The BYOB restaurant is one big dining room leading to that baklava-loaded counter, which in turn gives way to a shelf lined with jars of brightly colored pickled vegetables that fronts the open kitchen where Akbari and his small staff cook everything, including all those aushak; the mantu, or dumplings; the naan that goes out to every table; the soups and kabobs; and the baklava.

Even if you’re well-versed in the various dishes, the menu can be daunting. So the best thing to do is to bring a group, secure a big table, return the menus, and instead follow Sadiq’s advice to order a “family-style” meal. (A bargain at $45 per person.) This means that your table will soon be filled with all the appetizers—the kadoo, aushak, and mantu, plus two eggplant dishes, as well as fried triangles stuffed with potatoes and leeks and garnished with more yogurt sauce—before a round of entrees appears.

In our case this meant, of course, Kabuli pallow, then lamb chops, kabobs, stewed chicken, sauced salmon with more seasoned rice, sabzi, a succulent cooked spinach side, and a basket of just-baked naan that somehow kept refilling.

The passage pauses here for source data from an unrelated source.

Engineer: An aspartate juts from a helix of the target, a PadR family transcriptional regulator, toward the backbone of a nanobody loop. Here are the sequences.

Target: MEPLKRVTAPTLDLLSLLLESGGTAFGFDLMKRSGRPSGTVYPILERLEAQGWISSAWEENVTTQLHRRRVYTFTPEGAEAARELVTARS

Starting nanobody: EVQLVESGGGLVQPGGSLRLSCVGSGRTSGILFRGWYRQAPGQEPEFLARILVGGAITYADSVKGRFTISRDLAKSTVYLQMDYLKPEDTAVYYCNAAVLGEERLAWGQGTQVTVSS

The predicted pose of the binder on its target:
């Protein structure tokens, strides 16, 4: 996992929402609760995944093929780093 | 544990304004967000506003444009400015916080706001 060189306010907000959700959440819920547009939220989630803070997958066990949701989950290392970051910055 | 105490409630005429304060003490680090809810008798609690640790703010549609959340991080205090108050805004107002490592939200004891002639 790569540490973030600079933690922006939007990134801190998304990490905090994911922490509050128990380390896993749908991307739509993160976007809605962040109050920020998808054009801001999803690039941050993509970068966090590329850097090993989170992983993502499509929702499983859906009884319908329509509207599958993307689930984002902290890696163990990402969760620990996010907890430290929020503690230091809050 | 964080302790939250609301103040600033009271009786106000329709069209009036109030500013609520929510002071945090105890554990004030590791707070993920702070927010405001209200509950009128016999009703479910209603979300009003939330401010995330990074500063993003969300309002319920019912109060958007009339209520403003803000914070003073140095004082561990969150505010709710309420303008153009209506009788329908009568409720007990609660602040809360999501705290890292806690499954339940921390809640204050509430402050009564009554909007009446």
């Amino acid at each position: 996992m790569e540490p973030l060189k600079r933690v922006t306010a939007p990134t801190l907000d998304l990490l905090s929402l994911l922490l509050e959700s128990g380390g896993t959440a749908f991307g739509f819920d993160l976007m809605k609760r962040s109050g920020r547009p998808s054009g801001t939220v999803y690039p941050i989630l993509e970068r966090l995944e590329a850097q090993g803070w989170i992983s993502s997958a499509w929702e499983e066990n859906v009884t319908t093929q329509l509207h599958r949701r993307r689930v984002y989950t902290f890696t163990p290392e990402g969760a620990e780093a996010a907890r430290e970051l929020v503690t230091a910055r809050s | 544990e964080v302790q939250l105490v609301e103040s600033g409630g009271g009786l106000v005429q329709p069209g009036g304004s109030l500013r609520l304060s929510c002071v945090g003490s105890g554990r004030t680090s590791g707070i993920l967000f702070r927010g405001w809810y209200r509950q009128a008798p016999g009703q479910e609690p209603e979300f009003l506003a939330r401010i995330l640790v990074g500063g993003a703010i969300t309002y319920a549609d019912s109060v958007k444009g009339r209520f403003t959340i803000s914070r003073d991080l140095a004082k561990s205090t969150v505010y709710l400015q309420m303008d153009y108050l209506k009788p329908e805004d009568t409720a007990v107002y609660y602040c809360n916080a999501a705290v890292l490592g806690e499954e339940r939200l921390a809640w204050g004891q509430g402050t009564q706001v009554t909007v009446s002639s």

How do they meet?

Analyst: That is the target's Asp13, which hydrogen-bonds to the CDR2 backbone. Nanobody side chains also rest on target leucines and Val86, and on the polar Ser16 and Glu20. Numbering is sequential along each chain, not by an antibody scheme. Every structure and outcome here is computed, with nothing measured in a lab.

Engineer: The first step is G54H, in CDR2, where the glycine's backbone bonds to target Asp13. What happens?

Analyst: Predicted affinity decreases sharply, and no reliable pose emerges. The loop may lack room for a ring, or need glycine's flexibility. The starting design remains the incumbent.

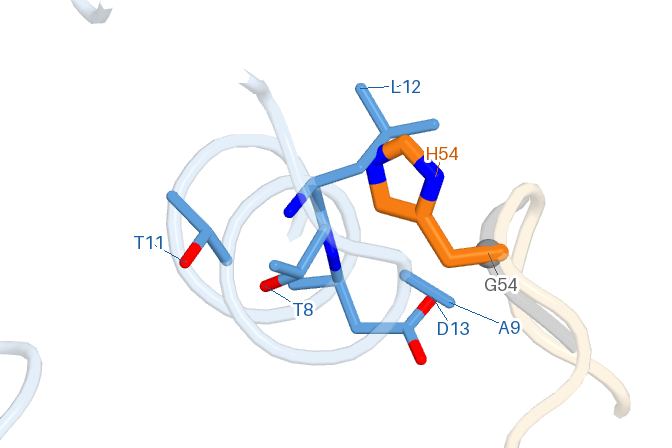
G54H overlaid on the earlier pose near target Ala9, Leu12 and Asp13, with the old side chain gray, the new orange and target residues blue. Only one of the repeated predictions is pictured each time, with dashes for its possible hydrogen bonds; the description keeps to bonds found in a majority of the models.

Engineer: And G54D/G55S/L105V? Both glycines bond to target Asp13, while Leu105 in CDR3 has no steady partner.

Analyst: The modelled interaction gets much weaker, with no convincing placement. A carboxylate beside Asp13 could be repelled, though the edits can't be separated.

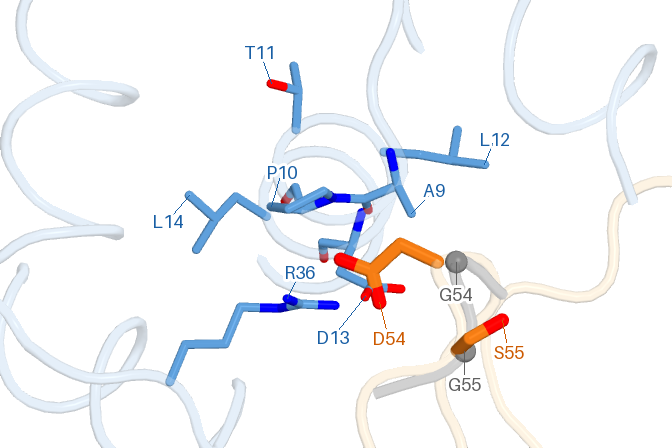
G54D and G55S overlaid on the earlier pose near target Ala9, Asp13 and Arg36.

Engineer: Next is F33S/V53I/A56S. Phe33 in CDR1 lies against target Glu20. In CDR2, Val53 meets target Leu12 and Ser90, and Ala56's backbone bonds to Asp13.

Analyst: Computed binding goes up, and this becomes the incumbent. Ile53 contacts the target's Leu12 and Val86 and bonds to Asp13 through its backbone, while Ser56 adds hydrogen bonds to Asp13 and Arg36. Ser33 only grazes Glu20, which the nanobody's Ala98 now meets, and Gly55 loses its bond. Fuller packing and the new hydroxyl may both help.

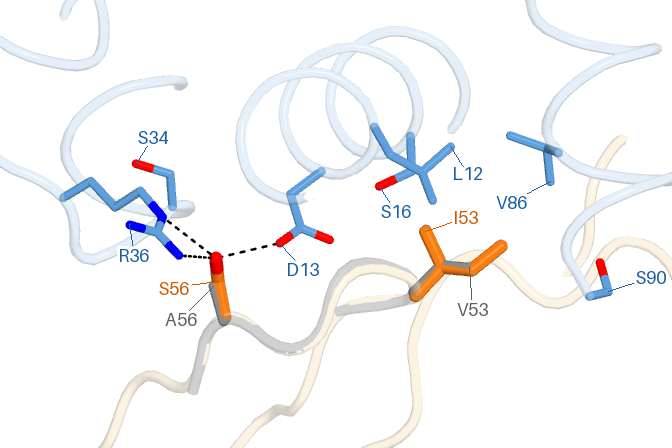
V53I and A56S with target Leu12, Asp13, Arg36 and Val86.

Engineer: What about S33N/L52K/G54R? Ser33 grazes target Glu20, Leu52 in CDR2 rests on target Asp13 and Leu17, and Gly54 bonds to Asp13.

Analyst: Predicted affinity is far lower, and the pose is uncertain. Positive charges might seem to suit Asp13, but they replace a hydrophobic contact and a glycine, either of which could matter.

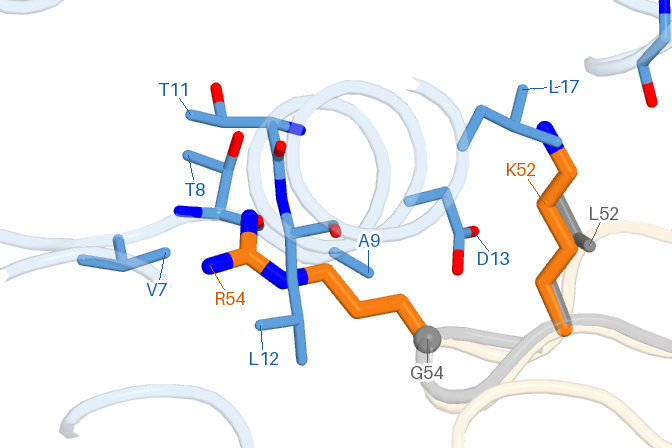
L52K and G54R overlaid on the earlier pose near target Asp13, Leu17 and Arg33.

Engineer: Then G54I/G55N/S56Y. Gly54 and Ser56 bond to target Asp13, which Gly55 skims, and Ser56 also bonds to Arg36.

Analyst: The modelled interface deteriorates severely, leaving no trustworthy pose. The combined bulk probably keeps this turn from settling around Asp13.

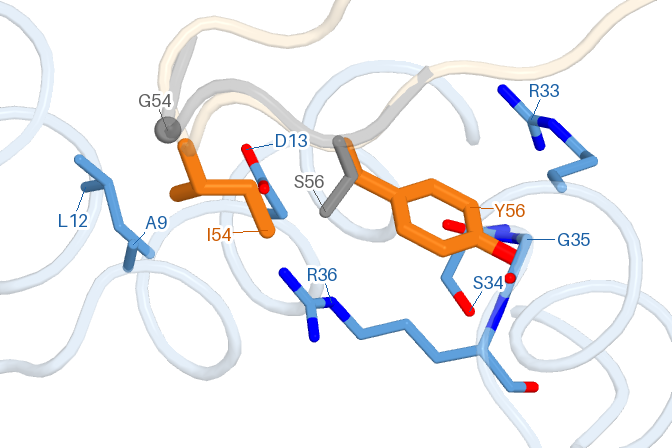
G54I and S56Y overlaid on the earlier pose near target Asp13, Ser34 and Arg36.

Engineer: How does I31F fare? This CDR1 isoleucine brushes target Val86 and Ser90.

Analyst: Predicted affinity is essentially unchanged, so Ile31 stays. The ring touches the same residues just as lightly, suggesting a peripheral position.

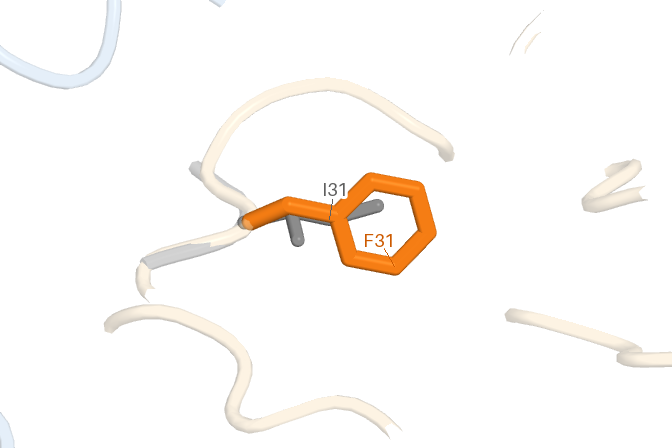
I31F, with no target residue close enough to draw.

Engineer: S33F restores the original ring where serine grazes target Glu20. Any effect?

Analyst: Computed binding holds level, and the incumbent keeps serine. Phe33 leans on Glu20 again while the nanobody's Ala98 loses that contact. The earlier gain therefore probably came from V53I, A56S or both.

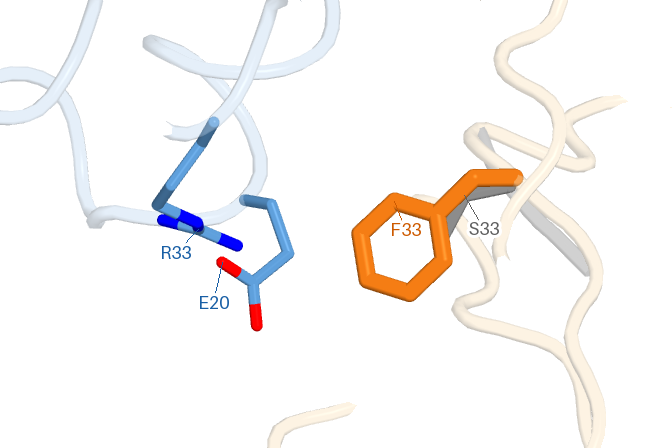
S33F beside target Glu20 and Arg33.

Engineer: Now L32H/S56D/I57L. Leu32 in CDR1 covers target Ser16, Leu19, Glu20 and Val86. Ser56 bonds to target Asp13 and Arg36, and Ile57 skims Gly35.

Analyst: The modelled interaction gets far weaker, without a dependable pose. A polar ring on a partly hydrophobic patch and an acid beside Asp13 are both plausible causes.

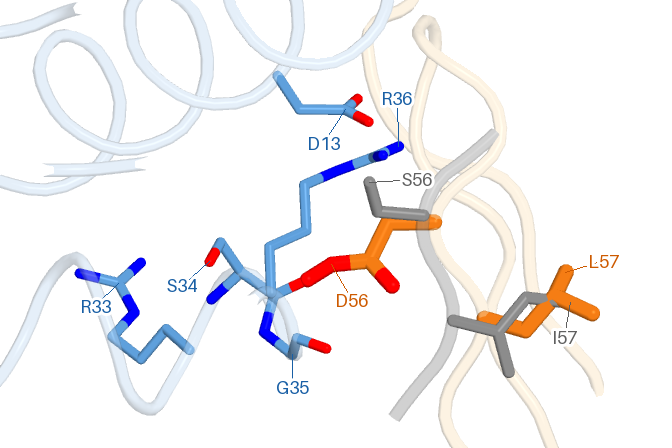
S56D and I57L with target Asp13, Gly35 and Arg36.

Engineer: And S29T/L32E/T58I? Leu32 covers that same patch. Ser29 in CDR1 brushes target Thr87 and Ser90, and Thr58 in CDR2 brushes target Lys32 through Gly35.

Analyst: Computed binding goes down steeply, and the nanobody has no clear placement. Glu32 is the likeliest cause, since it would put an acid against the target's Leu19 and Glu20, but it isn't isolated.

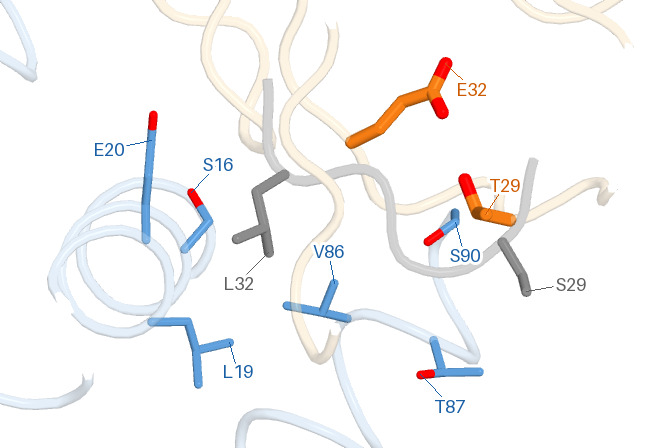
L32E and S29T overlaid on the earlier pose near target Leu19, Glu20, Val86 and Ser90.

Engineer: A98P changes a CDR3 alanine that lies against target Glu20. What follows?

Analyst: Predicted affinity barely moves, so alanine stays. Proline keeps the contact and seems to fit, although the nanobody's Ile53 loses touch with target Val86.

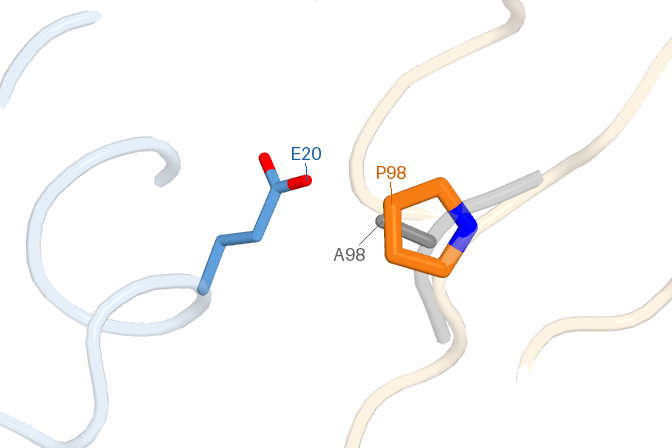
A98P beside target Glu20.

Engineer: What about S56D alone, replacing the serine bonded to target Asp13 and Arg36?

When we couldn’t eat anything more, Sadiq presented us with small bowls of pale Afghan ice cream, cardamom-infused vanilla studded with chopped dates and figs. Did we eat more? We did. And baklava, by the way, is splendid for breakfast.

The-Scoop

KANDAHAR AFGHAN KITCHEN: 914 W. 36th St., Hampden, 667-205-1681. HOURS: Tues.-Fri. 11 a.m.-9 p.m., Sat.-Sun. Noon-9 p.m. PRICES: Appetizers, soups, salads: $5.50-10.95; mains: $11.95-28.95; desserts: $5.50. AMBIANCE: Arty and minimalist.